In June 2017 the CSDR reported a significant milestone, the authorization of CSDs. This authorization applied CSDR Titles III, IV and V. Title III enacts measures directly related to the regulation of CSDs as entities including new operational risk requirements specifically obligating CSDs to monitor the operational risks of their key participants. Title IV focuses on requirements for banking-type ancillary services performed for CSD participants and are particularly focused on commercial bank money settlement. Title V is in regard to the sanctions imposed on CSDs.

 

June 2018 RTS/ITS on SDR

 

The next target date for legislative enactment is June 2018 when the European Commission will introduce regulatory technical standards (RTS) and implementing technical standards (ITS) for securities depositories.
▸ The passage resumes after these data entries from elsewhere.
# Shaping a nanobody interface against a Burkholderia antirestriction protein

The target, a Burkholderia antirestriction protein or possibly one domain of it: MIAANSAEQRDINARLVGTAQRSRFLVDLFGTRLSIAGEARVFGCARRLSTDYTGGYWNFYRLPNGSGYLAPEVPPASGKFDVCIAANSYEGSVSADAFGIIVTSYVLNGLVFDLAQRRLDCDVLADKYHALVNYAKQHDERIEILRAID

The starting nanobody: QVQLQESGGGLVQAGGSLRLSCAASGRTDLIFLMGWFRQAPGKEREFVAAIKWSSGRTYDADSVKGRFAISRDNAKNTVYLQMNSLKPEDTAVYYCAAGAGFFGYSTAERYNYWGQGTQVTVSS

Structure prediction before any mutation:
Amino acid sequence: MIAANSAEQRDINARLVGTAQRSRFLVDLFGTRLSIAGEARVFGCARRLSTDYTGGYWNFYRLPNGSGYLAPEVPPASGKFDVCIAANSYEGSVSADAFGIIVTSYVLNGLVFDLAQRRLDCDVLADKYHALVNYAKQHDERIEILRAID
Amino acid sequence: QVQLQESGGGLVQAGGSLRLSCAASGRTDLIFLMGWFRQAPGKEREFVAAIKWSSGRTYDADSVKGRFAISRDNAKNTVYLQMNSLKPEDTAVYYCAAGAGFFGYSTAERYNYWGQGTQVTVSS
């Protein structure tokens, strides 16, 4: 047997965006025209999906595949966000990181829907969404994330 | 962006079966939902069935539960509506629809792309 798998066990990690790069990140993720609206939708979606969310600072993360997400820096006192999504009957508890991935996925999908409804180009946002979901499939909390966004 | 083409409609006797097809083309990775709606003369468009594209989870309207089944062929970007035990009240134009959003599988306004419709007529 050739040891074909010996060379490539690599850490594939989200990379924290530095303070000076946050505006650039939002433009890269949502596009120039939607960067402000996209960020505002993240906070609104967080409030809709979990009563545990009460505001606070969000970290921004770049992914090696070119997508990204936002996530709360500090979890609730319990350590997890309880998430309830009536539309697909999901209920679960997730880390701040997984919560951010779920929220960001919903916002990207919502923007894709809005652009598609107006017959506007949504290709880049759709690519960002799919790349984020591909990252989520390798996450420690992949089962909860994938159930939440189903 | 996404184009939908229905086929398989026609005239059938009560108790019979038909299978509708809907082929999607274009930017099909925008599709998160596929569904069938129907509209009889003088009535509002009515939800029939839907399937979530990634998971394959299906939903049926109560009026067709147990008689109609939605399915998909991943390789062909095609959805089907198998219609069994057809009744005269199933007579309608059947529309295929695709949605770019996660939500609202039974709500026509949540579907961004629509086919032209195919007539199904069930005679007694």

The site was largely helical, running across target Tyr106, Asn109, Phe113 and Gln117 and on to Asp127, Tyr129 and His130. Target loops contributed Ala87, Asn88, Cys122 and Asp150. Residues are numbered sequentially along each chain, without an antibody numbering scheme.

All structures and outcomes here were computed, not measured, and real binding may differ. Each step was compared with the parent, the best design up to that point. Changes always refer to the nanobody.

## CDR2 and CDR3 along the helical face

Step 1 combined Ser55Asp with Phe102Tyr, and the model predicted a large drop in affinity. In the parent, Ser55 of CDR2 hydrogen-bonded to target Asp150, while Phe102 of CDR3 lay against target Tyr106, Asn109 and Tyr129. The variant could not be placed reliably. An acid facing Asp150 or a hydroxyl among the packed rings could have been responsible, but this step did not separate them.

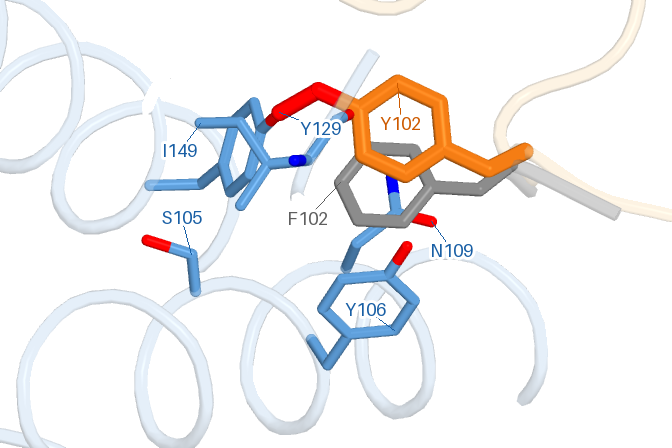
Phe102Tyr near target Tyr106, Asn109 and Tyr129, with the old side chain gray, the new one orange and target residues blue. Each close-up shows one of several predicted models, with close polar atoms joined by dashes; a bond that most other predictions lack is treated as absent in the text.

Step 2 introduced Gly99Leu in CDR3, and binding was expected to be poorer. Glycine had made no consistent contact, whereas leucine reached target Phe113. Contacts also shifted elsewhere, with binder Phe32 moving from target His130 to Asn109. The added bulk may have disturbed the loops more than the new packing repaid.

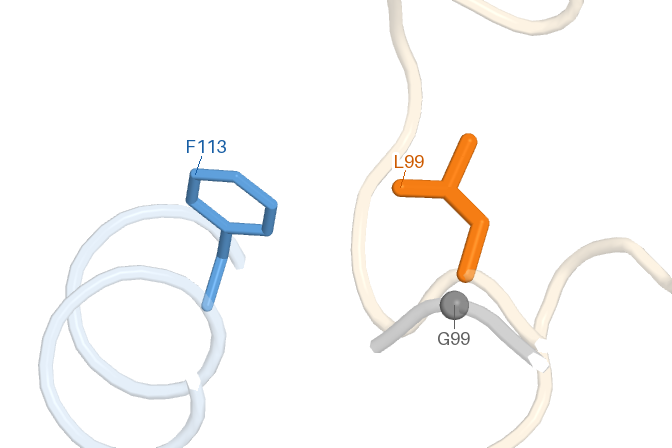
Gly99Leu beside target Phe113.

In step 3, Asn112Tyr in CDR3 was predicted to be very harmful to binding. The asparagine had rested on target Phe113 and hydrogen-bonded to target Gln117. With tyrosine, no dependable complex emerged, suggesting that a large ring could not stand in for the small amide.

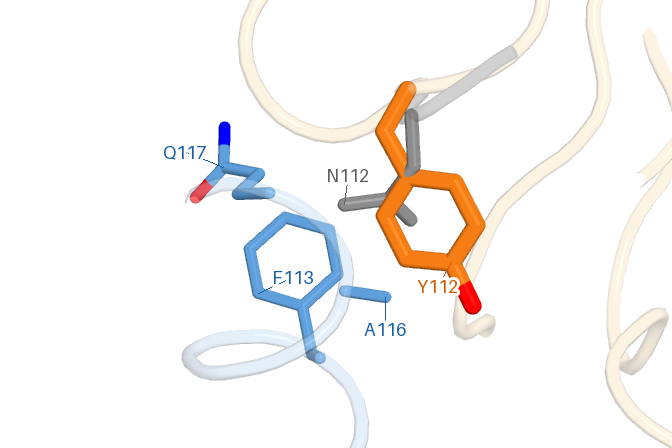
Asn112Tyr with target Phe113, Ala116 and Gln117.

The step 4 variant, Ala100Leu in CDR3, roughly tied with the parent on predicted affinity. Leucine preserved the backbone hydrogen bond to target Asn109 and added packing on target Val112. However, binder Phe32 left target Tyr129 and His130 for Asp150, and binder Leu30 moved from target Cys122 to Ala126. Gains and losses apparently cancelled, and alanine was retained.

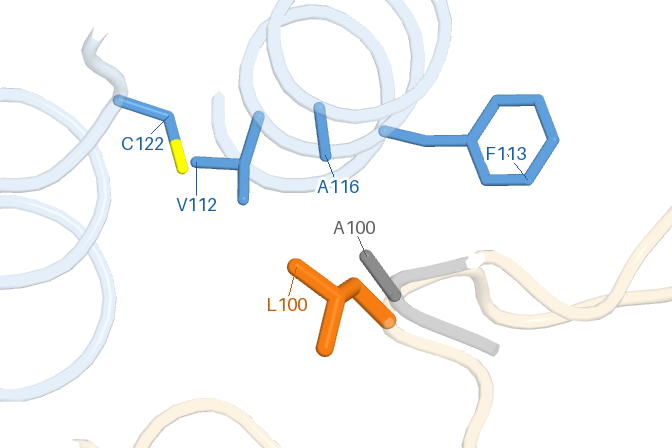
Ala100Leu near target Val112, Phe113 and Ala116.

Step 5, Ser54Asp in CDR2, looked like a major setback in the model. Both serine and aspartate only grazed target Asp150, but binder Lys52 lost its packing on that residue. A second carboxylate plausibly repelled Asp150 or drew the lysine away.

The European Commission is planning to release guidance on Articles 6 and 7 which will regulate and improve the efficiency of communication between market participants. Also occurring with the next release is the regulation of internalized settlement which will regulate market transactions and improve efficiency. Once released, the new guidance will be phased in two years after entry into force.

 

The Final Phases

 

The CSD authorizations and RTS/ITS on securities depository regulations (SDR) include the final phases of the European Commission’s CSDR. In September to October 2019 the European Commission will prepare a report reviewing the regulations implementations and market affects after five years of market integration. Following that, two final actions still remain. In January 2023 the European Commission will introduce Article 3(1) regarding compulsory immobilisation or dematerialisation for newly issued transferable securities. Then in January 2025, the European Commission will also introduce Article 3(1) compulsory immobilisation or dematerialisation for all transferable securities.

 

Primary Issuance More Attractive in Europe

The European Commission has been implementing a series of rules across Europe for increased efficiency and operational services to the benefit of companies considering primary issuance. These new regulations have also helped to improve investment operations for all types of securities being transacted in the European markets. Europe plans to improve settlement discipline and is actively researching new rules for immobilization and dematerialisation of securities which will be introduced in 2023 and 2025. In June 2017 it began the regulation and authorization of CSD entities which enacts greater accountability and oversight over these entities with specific legislation for operational risk management, banking-type ancillary services and sanctions. Beginning in 2018 the European Commission is planning to release guidance on RTS and ITS which will help to improve communication between market participants and also improve the efficiency of internalized settlement. Overall, the legislative acts are expected to enhance the overall market efficiency, transparency and accountability bringing greater credibility to the investment operations of the European Union and aligning it with the market quality of other developed countries throughout the world.